[Opening Data to process section]
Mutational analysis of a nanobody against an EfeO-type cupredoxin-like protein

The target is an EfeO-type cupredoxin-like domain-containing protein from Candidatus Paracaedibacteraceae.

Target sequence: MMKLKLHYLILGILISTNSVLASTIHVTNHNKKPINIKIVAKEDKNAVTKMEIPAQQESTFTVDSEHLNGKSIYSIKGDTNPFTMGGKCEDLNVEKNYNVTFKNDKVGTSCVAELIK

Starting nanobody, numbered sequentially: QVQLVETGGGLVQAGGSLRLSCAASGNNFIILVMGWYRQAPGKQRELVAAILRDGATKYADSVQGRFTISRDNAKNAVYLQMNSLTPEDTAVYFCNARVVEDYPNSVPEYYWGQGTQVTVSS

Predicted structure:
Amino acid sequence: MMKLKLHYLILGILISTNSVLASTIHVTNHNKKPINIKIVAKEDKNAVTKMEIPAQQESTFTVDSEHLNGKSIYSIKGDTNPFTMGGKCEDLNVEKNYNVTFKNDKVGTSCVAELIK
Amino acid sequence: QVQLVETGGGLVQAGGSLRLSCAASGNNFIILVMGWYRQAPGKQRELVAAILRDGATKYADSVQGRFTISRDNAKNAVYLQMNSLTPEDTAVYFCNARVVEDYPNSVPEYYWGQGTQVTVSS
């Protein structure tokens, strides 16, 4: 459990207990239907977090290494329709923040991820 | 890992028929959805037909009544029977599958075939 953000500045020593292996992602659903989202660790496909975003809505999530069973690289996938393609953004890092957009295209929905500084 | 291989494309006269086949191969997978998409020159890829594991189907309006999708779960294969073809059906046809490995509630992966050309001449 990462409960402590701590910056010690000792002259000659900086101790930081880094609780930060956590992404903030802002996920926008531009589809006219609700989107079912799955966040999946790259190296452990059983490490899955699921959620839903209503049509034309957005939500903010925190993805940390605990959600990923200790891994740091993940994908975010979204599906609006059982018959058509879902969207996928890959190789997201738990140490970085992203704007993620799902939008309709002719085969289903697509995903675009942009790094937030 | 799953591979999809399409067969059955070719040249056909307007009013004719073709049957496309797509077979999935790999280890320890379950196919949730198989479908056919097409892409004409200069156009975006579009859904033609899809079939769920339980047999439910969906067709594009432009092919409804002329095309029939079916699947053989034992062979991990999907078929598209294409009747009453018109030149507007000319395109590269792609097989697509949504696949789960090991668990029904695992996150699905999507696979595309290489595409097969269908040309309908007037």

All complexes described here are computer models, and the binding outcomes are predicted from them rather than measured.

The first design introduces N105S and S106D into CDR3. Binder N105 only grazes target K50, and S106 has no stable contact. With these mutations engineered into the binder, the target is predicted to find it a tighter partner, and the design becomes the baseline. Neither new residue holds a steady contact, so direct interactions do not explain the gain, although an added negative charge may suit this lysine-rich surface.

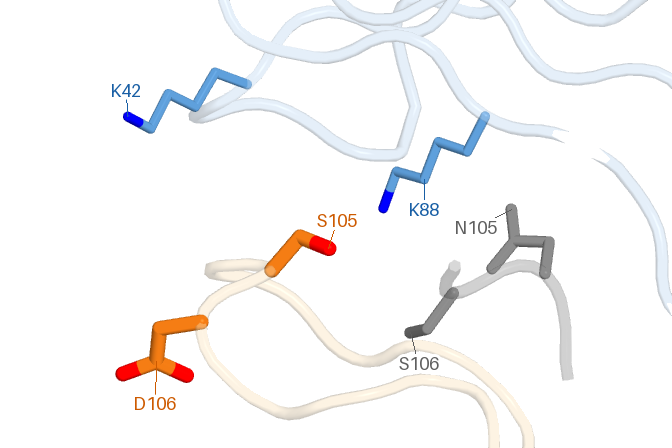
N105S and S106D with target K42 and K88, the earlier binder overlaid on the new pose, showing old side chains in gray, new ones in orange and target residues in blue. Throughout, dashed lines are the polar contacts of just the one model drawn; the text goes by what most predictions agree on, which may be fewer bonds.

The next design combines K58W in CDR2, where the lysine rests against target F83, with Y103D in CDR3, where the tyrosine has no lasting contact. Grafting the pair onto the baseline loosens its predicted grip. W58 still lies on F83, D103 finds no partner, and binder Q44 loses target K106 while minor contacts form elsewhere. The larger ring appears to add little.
[Closing Data to process section]
[Opening Data to process section]
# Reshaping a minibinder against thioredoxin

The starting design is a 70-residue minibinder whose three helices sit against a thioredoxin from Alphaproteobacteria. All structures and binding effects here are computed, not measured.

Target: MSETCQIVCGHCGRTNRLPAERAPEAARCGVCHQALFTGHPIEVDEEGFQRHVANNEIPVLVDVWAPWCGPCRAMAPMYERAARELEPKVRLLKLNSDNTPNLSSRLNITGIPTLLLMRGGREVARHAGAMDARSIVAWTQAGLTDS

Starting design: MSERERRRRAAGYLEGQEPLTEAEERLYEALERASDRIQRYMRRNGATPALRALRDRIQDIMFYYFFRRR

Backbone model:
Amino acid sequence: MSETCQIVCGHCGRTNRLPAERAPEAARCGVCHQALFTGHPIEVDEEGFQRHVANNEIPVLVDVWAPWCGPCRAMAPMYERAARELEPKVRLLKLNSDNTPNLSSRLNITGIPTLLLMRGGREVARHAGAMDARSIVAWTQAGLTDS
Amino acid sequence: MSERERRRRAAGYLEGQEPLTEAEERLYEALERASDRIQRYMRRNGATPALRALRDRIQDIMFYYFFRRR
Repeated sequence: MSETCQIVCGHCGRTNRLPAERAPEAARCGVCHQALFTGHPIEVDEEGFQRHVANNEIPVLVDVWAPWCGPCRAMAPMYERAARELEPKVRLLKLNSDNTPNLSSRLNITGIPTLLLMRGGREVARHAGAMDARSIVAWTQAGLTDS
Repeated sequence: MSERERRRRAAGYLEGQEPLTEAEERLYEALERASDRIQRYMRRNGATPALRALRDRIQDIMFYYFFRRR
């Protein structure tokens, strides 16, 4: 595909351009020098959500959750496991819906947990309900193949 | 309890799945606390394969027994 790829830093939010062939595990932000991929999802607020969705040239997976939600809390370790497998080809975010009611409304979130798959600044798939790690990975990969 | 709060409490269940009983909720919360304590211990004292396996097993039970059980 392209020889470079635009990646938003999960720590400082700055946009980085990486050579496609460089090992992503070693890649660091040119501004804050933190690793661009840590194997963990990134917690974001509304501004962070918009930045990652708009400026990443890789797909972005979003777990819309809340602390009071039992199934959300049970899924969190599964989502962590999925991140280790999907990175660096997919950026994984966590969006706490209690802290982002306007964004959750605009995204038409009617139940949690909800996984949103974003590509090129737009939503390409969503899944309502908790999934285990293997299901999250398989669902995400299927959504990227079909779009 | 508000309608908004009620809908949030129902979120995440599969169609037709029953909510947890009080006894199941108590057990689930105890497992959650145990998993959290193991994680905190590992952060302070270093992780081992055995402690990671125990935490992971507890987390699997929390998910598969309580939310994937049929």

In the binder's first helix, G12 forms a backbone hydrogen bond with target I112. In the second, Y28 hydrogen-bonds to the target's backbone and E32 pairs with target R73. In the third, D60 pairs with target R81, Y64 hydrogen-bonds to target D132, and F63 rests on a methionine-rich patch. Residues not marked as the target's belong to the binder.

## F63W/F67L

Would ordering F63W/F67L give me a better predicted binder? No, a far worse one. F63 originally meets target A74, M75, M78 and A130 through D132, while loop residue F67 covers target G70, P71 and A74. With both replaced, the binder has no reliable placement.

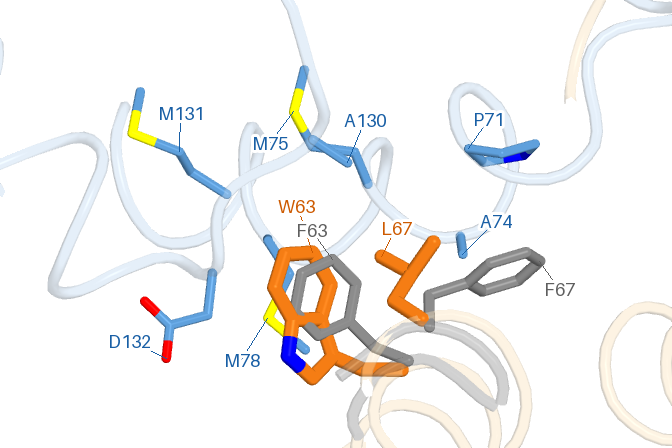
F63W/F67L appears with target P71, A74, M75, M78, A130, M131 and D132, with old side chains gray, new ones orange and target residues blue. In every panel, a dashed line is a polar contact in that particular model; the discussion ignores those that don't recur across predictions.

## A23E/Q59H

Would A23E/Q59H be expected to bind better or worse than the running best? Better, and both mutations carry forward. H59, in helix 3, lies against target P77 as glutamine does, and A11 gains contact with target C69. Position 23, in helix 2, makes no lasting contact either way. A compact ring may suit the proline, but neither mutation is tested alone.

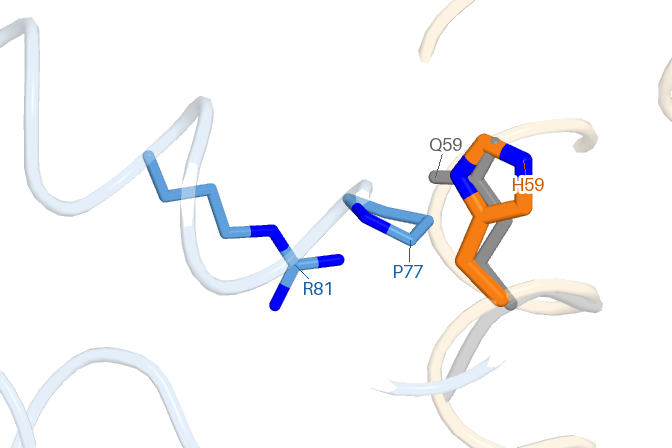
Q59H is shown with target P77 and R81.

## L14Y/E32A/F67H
[Closing Data to process section]
• To do: Once you find the string "both" in a line of the records, copy that line.

• Task result:
Would ordering F63W/F67L give me a better predicted binder? No, a far worse one. F63 originally meets target A74, M75, M78 and A130 through D132, while loop residue F67 covers target G70, P71 and A74. With both replaced, the binder has no reliable placement.
Would A23E/Q59H be expected to bind better or worse than the running best? Better, and both mutations carry forward. H59, in helix 3, lies against target P77 as glutamine does, and A11 gains contact with target C69. Position 23, in helix 2, makes no lasting contact either way. A compact ring may suit the proline, but neither mutation is tested alone.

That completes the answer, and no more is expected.